TASK GOAL:
Scan the records for the string "loop", then copy each line that has it.

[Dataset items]
========================
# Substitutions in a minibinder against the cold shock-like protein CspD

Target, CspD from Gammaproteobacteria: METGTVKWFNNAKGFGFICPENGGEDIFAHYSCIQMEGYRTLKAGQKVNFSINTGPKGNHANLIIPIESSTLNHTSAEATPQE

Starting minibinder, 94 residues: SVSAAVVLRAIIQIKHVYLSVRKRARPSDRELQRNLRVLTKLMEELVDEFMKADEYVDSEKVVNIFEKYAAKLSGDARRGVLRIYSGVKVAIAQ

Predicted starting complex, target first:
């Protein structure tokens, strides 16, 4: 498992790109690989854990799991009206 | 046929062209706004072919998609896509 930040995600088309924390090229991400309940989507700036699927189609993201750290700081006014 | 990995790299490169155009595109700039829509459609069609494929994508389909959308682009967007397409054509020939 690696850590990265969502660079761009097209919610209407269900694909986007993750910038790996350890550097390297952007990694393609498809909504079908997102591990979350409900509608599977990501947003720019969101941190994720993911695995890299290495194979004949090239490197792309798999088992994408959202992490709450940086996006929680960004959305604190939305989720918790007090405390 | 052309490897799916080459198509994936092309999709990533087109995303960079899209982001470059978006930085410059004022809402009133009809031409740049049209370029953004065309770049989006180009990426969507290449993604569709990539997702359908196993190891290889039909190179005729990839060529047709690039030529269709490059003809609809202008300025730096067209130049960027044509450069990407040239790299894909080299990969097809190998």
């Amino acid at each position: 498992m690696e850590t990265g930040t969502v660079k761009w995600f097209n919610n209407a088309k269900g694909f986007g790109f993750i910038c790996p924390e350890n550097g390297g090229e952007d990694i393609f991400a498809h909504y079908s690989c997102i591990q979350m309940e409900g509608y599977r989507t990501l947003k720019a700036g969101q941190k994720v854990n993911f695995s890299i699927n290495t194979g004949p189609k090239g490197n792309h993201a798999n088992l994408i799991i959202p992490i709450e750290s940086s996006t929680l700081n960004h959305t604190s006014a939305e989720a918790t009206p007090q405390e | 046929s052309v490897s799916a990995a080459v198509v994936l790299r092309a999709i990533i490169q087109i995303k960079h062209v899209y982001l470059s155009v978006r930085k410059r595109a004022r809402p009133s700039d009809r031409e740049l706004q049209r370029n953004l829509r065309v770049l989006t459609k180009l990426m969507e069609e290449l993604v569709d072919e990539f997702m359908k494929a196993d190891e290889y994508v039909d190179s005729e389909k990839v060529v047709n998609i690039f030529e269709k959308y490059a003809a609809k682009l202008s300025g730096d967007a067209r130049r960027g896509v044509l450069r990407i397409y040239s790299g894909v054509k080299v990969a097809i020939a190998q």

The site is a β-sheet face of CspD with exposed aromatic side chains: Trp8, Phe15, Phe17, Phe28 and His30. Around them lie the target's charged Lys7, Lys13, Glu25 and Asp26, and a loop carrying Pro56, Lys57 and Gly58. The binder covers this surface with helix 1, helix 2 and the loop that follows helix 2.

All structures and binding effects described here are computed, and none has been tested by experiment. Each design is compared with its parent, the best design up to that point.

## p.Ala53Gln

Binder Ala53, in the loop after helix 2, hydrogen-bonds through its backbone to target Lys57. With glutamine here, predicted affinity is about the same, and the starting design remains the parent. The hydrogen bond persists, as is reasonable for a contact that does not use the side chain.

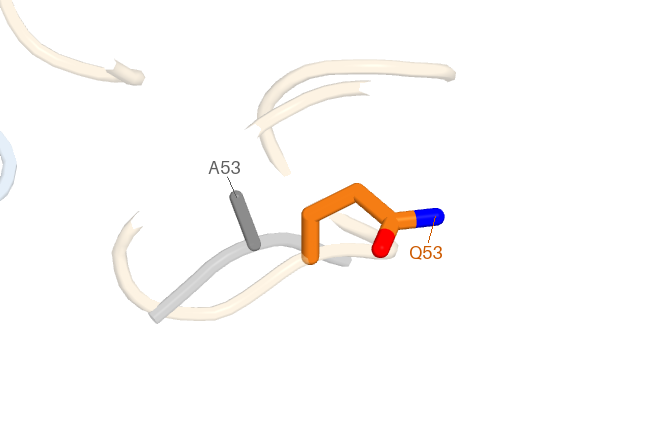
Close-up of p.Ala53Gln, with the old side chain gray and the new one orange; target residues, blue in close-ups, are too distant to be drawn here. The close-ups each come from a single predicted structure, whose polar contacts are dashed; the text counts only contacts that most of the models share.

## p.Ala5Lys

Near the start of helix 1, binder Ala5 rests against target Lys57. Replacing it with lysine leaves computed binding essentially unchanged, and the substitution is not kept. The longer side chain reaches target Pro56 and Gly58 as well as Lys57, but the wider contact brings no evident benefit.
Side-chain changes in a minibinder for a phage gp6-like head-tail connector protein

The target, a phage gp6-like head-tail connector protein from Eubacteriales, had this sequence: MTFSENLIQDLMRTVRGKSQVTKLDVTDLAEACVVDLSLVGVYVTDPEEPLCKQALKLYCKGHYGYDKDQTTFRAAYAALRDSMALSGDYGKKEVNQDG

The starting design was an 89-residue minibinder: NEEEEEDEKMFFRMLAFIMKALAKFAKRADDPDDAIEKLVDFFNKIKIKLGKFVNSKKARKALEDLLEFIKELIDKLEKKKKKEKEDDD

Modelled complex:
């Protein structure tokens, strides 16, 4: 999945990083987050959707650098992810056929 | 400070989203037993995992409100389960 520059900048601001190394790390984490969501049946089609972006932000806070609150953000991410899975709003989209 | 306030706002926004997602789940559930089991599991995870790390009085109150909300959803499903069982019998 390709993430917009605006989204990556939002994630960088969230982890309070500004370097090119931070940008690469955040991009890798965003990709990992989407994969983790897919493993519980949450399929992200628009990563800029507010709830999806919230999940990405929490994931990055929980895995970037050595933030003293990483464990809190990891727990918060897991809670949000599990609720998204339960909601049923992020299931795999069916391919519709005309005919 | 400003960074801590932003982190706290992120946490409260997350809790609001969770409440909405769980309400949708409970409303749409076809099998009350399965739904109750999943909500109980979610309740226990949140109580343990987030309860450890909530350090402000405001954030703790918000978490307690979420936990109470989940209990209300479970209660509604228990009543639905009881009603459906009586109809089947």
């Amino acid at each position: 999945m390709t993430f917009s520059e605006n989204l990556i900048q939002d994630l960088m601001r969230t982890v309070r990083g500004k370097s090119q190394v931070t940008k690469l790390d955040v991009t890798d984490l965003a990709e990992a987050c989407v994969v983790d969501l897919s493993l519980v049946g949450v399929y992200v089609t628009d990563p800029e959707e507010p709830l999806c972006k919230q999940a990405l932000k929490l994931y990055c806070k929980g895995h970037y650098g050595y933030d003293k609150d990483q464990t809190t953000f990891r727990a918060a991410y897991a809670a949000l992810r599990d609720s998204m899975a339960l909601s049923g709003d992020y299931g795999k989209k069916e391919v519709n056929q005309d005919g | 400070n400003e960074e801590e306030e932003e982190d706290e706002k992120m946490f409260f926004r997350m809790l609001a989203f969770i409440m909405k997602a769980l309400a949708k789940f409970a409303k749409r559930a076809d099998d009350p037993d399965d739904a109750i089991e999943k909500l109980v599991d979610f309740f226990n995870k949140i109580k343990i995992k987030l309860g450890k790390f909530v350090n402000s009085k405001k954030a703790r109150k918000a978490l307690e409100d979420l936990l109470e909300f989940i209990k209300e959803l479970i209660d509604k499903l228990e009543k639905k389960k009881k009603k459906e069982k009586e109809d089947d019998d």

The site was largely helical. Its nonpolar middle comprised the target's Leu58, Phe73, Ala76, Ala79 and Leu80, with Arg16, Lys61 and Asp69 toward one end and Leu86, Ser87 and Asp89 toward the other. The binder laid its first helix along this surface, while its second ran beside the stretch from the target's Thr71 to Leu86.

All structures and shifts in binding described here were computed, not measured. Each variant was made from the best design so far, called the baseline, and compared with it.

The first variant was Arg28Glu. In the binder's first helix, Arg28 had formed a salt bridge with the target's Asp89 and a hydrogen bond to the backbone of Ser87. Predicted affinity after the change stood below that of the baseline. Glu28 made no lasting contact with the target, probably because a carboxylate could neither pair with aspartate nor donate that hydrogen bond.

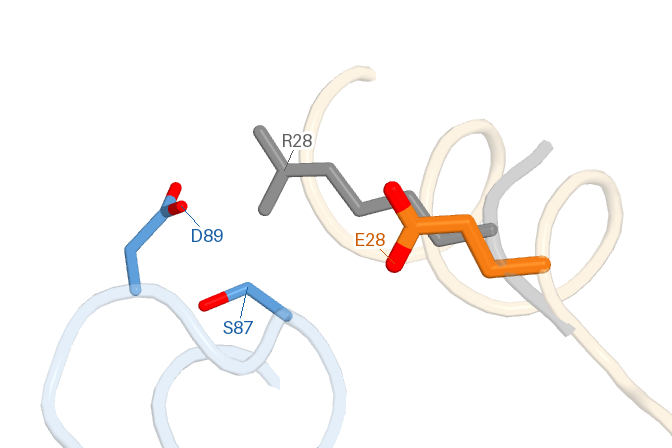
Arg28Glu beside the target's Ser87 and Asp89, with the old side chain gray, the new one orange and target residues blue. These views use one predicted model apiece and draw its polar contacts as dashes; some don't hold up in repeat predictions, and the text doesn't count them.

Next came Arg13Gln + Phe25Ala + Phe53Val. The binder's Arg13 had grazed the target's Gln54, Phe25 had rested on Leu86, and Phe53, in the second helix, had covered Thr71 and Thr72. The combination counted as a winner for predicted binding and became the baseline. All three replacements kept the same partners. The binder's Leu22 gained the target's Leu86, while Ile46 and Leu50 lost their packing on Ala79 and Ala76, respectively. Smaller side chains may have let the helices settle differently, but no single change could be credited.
========================
SOLUTION FOR THIS PROBLEM:
The site is a β-sheet face of CspD with exposed aromatic side chains: Trp8, Phe15, Phe17, Phe28 and His30. Around them lie the target's charged Lys7, Lys13, Glu25 and Asp26, and a loop carrying Pro56, Lys57 and Gly58. The binder covers this surface with helix 1, helix 2 and the loop that follows helix 2.
Binder Ala53, in the loop after helix 2, hydrogen-bonds through its backbone to target Lys57. With glutamine here, predicted affinity is about the same, and the starting design remains the parent. The hydrogen bond persists, as is reasonable for a contact that does not use the side chain.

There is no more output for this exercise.